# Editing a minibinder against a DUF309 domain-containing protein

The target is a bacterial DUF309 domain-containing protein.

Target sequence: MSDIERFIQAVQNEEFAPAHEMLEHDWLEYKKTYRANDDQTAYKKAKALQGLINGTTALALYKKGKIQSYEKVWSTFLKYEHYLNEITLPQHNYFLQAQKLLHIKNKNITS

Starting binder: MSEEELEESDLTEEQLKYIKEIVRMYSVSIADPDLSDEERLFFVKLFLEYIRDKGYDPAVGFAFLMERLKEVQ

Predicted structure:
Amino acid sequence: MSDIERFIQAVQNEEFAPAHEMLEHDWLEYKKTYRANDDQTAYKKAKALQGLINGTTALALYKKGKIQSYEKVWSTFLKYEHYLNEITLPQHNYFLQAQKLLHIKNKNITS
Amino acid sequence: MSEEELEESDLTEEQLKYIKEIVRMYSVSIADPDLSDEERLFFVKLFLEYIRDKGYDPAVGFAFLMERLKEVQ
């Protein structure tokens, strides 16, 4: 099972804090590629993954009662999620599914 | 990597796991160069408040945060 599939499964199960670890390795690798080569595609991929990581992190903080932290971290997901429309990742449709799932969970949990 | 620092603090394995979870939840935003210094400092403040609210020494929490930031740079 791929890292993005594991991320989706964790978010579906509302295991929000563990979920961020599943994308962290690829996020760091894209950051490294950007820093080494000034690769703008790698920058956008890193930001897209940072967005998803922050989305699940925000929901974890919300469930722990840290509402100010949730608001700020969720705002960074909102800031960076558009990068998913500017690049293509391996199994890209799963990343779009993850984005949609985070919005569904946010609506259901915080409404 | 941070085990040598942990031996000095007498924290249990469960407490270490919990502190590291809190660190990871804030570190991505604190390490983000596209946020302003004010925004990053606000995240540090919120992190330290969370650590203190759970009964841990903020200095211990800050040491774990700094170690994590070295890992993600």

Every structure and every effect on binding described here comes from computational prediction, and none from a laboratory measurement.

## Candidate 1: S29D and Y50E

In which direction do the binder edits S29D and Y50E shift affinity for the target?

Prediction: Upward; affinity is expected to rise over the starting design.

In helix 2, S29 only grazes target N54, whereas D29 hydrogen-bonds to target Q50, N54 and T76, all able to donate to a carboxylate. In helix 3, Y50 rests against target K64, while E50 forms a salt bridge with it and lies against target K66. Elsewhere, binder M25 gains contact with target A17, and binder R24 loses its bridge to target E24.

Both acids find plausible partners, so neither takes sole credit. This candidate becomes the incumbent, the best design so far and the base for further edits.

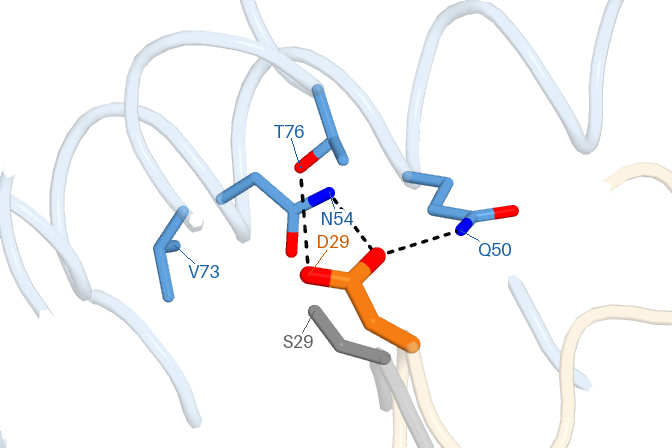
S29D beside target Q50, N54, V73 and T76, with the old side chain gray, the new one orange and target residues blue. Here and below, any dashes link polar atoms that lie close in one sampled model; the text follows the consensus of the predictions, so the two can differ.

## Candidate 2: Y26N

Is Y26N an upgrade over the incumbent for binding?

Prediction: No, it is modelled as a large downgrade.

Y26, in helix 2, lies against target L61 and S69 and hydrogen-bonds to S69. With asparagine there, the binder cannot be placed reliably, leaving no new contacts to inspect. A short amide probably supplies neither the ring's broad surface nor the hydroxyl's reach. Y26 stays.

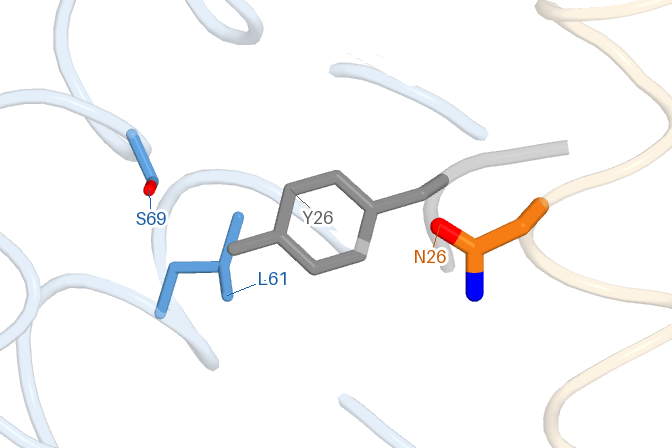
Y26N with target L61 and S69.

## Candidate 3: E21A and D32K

──────────────────────────────

* TASK STATEMENT
All lines of the records above with the word "binding" in them are to be copied.

* FINISHED EXERCISE
Every structure and every effect on binding described here comes from computational prediction, and none from a laboratory measurement.
Is Y26N an upgrade over the incumbent for binding?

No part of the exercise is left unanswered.